Output all the data exactly.

[Items from a dataset]
____________________

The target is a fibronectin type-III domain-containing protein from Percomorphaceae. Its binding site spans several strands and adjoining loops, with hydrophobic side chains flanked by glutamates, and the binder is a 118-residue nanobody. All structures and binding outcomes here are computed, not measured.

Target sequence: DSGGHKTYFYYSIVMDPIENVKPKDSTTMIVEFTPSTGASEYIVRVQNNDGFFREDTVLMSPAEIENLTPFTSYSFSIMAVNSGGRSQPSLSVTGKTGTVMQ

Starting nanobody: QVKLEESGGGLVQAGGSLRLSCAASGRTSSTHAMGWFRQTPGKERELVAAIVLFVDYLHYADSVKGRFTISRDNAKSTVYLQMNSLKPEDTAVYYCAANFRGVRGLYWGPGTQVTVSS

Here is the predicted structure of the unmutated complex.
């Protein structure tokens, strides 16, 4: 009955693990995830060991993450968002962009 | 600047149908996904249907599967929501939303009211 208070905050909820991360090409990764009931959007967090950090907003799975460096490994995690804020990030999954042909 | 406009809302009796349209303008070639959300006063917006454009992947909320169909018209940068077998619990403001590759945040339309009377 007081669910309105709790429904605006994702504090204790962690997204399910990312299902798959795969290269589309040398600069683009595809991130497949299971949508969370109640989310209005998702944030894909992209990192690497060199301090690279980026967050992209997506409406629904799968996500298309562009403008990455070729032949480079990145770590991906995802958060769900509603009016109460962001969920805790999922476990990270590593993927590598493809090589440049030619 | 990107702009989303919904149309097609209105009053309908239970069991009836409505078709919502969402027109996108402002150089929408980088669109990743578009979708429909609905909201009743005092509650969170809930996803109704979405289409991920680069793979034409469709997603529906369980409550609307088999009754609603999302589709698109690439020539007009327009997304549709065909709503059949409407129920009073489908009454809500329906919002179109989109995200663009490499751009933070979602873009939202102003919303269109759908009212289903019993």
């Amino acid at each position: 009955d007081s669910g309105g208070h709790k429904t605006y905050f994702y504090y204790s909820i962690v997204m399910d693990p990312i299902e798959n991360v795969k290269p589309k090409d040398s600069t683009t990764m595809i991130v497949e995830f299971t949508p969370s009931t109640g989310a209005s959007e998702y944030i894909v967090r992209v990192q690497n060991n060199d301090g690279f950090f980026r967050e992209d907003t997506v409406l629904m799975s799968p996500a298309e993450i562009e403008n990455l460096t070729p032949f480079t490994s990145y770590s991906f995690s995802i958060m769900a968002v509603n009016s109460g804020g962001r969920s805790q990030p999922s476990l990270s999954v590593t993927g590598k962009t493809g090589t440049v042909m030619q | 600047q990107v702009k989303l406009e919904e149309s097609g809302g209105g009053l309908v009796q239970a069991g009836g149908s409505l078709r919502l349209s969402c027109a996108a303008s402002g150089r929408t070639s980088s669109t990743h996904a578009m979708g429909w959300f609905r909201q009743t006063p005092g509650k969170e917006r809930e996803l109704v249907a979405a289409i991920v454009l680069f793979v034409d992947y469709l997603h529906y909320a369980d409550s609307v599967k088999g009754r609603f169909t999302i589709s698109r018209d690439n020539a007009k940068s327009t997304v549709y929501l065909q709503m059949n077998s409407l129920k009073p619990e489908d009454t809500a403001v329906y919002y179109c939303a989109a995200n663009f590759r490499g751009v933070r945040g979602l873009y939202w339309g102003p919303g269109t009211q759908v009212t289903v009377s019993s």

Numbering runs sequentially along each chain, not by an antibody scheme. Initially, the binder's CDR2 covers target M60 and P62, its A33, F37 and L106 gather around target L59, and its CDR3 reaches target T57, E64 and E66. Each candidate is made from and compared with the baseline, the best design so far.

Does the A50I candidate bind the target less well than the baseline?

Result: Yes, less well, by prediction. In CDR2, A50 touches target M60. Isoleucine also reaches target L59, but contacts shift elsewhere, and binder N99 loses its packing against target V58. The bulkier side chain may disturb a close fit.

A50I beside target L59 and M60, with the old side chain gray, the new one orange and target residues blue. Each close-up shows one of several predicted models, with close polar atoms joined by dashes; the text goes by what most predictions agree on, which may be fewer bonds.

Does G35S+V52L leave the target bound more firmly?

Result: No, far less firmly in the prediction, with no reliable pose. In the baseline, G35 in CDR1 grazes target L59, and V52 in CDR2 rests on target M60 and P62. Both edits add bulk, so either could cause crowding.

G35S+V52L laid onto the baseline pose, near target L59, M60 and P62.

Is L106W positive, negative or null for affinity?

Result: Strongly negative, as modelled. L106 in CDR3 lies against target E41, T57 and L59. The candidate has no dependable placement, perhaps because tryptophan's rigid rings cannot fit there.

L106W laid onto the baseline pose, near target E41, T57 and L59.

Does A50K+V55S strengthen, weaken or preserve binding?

____________________

- [Output below]:
The target is a fibronectin type-III domain-containing protein from Percomorphaceae. Its binding site spans several strands and adjoining loops, with hydrophobic side chains flanked by glutamates, and the binder is a 118-residue nanobody. All structures and binding outcomes here are computed, not measured.

Target sequence: DSGGHKTYFYYSIVMDPIENVKPKDSTTMIVEFTPSTGASEYIVRVQNNDGFFREDTVLMSPAEIENLTPFTSYSFSIMAVNSGGRSQPSLSVTGKTGTVMQ

Starting nanobody: QVKLEESGGGLVQAGGSLRLSCAASGRTSSTHAMGWFRQTPGKERELVAAIVLFVDYLHYADSVKGRFTISRDNAKSTVYLQMNSLKPEDTAVYYCAANFRGVRGLYWGPGTQVTVSS

Here is the predicted structure of the unmutated complex.
């Protein structure tokens, strides 16, 4: 009955693990995830060991993450968002962009 | 600047149908996904249907599967929501939303009211 208070905050909820991360090409990764009931959007967090950090907003799975460096490994995690804020990030999954042909 | 406009809302009796349209303008070639959300006063917006454009992947909320169909018209940068077998619990403001590759945040339309009377 007081669910309105709790429904605006994702504090204790962690997204399910990312299902798959795969290269589309040398600069683009595809991130497949299971949508969370109640989310209005998702944030894909992209990192690497060199301090690279980026967050992209997506409406629904799968996500298309562009403008990455070729032949480079990145770590991906995802958060769900509603009016109460962001969920805790999922476990990270590593993927590598493809090589440049030619 | 990107702009989303919904149309097609209105009053309908239970069991009836409505078709919502969402027109996108402002150089929408980088669109990743578009979708429909609905909201009743005092509650969170809930996803109704979405289409991920680069793979034409469709997603529906369980409550609307088999009754609603999302589709698109690439020539007009327009997304549709065909709503059949409407129920009073489908009454809500329906919002179109989109995200663009490499751009933070979602873009939202102003919303269109759908009212289903019993």
């Amino acid at each position: 009955d007081s669910g309105g208070h709790k429904t605006y905050f994702y504090y204790s909820i962690v997204m399910d693990p990312i299902e798959n991360v795969k290269p589309k090409d040398s600069t683009t990764m595809i991130v497949e995830f299971t949508p969370s009931t109640g989310a209005s959007e998702y944030i894909v967090r992209v990192q690497n060991n060199d301090g690279f950090f980026r967050e992209d907003t997506v409406l629904m799975s799968p996500a298309e993450i562009e403008n990455l460096t070729p032949f480079t490994s990145y770590s991906f995690s995802i958060m769900a968002v509603n009016s109460g804020g962001r969920s805790q990030p999922s476990l990270s999954v590593t993927g590598k962009t493809g090589t440049v042909m030619q | 600047q990107v702009k989303l406009e919904e149309s097609g809302g209105g009053l309908v009796q239970a069991g009836g149908s409505l078709r919502l349209s969402c027109a996108a303008s402002g150089r929408t070639s980088s669109t990743h996904a578009m979708g429909w959300f609905r909201q009743t006063p005092g509650k969170e917006r809930e996803l109704v249907a979405a289409i991920v454009l680069f793979v034409d992947y469709l997603h529906y909320a369980d409550s609307v599967k088999g009754r609603f169909t999302i589709s698109r018209d690439n020539a007009k940068s327009t997304v549709y929501l065909q709503m059949n077998s409407l129920k009073p619990e489908d009454t809500a403001v329906y919002y179109c939303a989109a995200n663009f590759r490499g751009v933070r945040g979602l873009y939202w339309g102003p919303g269109t009211q759908v009212t289903v009377s019993s």

Numbering runs sequentially along each chain, not by an antibody scheme. Initially, the binder's CDR2 covers target M60 and P62, its A33, F37 and L106 gather around target L59, and its CDR3 reaches target T57, E64 and E66. Each candidate is made from and compared with the baseline, the best design so far.

Does the A50I candidate bind the target less well than the baseline?

Result: Yes, less well, by prediction. In CDR2, A50 touches target M60. Isoleucine also reaches target L59, but contacts shift elsewhere, and binder N99 loses its packing against target V58. The bulkier side chain may disturb a close fit.

A50I beside target L59 and M60, with the old side chain gray, the new one orange and target residues blue. Each close-up shows one of several predicted models, with close polar atoms joined by dashes; the text goes by what most predictions agree on, which may be fewer bonds.

Does G35S+V52L leave the target bound more firmly?

Result: No, far less firmly in the prediction, with no reliable pose. In the baseline, G35 in CDR1 grazes target L59, and V52 in CDR2 rests on target M60 and P62. Both edits add bulk, so either could cause crowding.

G35S+V52L laid onto the baseline pose, near target L59, M60 and P62.

Is L106W positive, negative or null for affinity?

Result: Strongly negative, as modelled. L106 in CDR3 lies against target E41, T57 and L59. The candidate has no dependable placement, perhaps because tryptophan's rigid rings cannot fit there.

L106W laid onto the baseline pose, near target E41, T57 and L59.

Does A50K+V55S strengthen, weaken or preserve binding?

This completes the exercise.